• _Task requirements_:
For the string "What", search the entries below and copy every line where it appears.

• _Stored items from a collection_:
########################################
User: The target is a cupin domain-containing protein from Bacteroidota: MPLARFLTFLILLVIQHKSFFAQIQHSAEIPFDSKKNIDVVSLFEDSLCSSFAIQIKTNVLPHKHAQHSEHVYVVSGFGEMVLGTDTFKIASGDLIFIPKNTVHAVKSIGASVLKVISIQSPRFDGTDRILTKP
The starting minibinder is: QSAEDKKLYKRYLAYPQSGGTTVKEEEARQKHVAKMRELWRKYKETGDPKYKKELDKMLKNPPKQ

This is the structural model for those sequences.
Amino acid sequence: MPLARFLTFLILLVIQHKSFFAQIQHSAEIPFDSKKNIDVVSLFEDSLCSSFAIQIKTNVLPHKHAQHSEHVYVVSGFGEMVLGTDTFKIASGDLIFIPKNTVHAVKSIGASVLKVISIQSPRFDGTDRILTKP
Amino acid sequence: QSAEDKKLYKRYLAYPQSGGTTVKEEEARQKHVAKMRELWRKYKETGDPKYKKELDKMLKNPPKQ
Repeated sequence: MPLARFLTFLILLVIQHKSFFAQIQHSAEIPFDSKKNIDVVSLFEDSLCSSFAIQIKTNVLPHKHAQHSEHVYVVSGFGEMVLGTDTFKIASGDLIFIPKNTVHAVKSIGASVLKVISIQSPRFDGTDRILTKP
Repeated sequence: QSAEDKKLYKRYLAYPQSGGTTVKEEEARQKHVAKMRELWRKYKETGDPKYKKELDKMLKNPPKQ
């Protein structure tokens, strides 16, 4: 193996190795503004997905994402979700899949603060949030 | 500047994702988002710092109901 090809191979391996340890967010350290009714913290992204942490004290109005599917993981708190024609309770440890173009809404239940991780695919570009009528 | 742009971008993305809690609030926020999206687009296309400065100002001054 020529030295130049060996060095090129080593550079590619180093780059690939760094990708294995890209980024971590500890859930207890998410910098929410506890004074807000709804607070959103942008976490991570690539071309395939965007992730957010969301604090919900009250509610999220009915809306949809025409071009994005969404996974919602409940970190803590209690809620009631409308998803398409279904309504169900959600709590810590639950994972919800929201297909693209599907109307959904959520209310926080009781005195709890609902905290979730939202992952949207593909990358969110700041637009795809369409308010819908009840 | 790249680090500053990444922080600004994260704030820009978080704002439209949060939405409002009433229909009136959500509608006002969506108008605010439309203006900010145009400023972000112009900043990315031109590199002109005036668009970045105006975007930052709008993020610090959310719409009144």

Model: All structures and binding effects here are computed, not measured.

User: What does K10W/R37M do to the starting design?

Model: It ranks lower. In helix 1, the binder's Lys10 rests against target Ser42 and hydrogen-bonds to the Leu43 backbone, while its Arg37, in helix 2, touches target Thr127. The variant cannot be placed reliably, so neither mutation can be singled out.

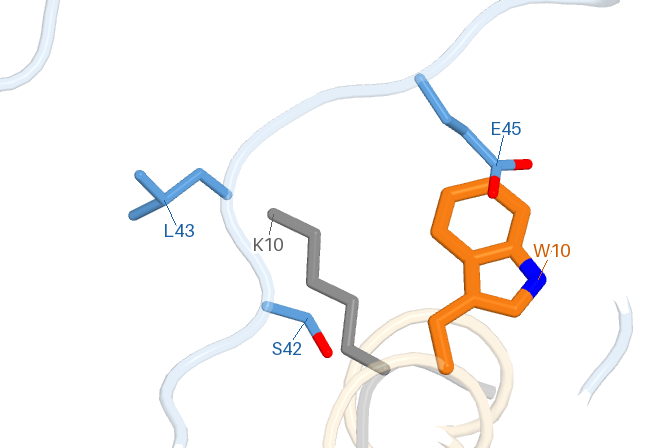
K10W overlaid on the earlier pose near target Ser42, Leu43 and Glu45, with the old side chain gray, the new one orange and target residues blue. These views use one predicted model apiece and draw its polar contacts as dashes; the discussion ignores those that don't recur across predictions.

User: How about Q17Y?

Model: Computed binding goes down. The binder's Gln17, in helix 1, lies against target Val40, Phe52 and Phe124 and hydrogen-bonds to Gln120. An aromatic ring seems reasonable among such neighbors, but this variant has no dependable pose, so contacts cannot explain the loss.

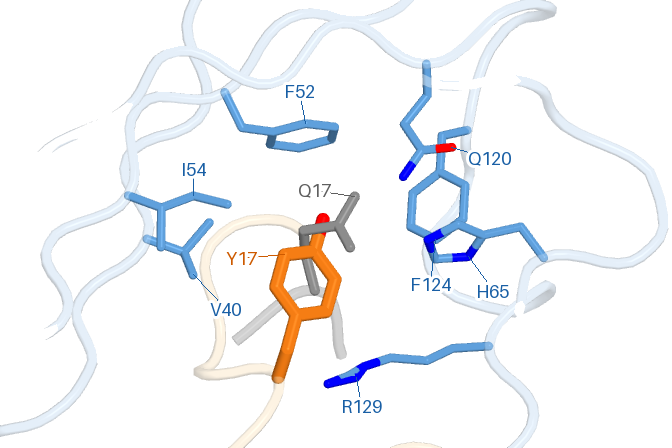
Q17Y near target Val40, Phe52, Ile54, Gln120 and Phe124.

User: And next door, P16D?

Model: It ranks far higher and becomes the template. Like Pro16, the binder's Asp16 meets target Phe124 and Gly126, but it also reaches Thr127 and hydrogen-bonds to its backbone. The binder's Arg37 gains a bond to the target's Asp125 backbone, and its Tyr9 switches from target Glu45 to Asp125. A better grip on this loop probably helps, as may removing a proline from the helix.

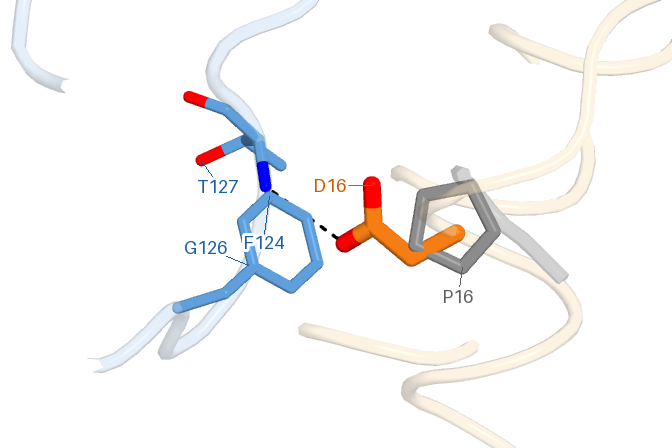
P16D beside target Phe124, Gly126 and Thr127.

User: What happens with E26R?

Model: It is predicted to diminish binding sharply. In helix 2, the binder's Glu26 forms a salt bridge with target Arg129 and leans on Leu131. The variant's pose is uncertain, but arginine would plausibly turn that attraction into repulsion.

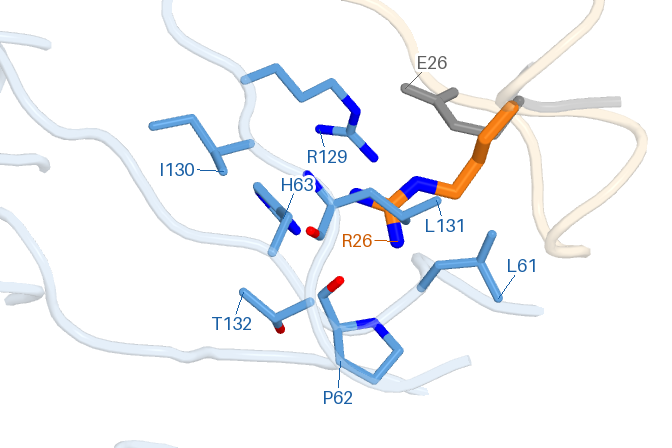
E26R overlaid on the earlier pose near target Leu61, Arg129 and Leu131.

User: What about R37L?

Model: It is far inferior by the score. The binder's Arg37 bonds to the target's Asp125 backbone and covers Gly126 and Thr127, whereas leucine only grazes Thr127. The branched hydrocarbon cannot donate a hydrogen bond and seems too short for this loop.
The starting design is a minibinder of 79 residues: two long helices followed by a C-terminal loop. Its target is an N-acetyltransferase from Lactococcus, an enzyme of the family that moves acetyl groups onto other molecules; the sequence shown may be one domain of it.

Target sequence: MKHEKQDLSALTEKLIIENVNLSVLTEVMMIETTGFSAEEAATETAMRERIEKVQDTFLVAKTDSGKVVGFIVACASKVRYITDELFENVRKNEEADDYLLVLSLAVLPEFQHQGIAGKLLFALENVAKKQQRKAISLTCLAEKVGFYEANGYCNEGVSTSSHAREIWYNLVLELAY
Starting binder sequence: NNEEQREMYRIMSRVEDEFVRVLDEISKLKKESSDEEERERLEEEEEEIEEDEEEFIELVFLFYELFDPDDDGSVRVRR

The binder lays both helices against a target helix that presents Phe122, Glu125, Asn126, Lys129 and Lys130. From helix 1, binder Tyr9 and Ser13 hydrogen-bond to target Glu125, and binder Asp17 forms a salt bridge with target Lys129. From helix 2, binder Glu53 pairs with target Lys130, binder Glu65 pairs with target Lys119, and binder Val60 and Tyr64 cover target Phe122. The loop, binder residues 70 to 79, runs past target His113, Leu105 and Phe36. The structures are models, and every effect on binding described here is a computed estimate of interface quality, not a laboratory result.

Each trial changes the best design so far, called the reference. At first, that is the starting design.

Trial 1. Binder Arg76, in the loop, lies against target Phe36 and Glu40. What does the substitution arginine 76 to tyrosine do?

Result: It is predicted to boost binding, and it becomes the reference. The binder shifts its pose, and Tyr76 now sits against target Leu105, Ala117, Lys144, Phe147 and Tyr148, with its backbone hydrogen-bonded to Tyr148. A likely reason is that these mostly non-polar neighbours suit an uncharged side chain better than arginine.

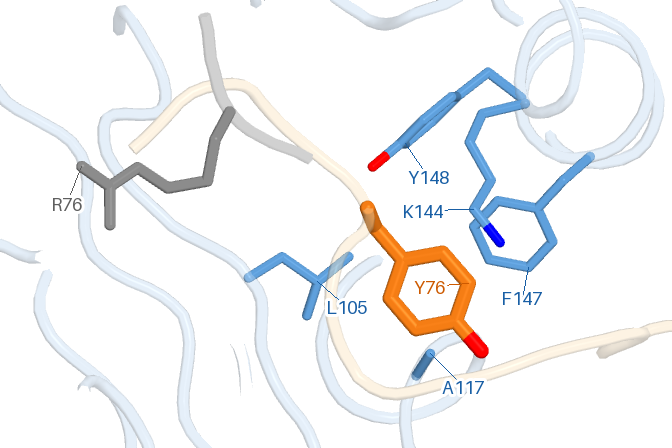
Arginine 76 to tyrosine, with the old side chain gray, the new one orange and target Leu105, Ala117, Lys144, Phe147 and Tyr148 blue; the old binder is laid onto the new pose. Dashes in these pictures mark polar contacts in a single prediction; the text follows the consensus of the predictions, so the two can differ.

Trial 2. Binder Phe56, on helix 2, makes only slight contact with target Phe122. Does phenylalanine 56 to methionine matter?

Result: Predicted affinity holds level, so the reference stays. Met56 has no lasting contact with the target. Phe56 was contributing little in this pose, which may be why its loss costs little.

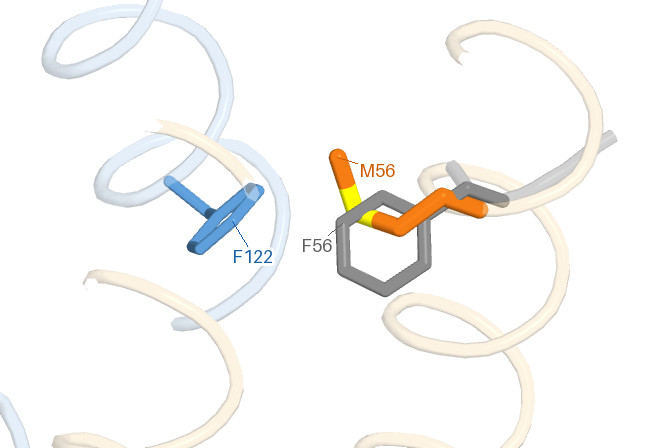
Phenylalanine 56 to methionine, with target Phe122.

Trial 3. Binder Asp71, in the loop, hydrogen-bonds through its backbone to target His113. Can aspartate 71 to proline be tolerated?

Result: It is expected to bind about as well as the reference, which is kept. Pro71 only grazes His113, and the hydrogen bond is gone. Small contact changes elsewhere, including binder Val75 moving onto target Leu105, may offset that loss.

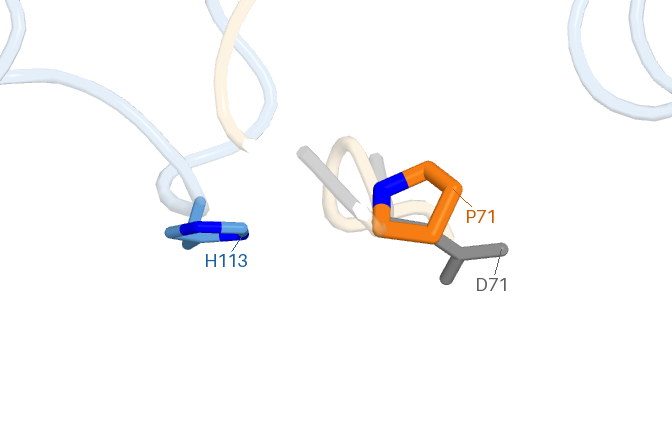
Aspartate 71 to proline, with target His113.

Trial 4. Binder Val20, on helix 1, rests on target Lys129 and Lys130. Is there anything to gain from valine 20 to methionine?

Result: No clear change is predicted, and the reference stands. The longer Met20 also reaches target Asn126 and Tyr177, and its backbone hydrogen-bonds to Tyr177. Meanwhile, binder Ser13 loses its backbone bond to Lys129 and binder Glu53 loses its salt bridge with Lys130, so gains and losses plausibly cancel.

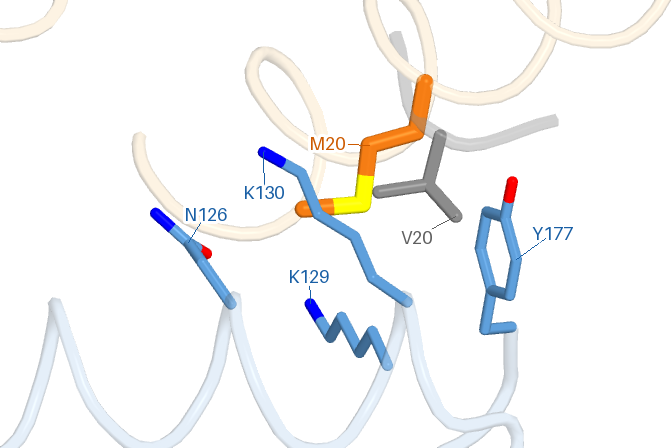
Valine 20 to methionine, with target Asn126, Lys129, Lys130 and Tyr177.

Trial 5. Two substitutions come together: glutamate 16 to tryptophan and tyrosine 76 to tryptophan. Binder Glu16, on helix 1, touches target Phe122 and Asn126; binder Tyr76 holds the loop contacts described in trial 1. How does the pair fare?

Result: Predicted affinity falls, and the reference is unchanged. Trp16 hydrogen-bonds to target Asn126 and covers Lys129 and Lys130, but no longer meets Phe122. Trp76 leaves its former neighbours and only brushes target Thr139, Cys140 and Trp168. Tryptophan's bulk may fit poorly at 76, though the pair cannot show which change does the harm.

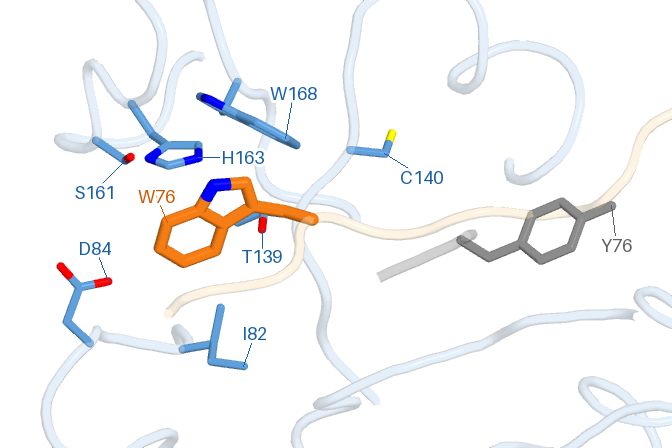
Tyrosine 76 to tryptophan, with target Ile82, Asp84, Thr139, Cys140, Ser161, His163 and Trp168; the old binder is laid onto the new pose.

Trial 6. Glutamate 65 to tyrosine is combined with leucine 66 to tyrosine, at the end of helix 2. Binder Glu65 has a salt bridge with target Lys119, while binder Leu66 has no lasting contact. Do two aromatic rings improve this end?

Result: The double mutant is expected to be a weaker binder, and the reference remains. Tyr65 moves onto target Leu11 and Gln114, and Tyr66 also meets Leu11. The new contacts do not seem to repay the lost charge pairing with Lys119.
########################################
• _The answer_:
User: What does K10W/R37M do to the starting design?
User: What happens with E26R?
User: What about R37L?
Trial 1. Binder Arg76, in the loop, lies against target Phe36 and Glu40. What does the substitution arginine 76 to tyrosine do?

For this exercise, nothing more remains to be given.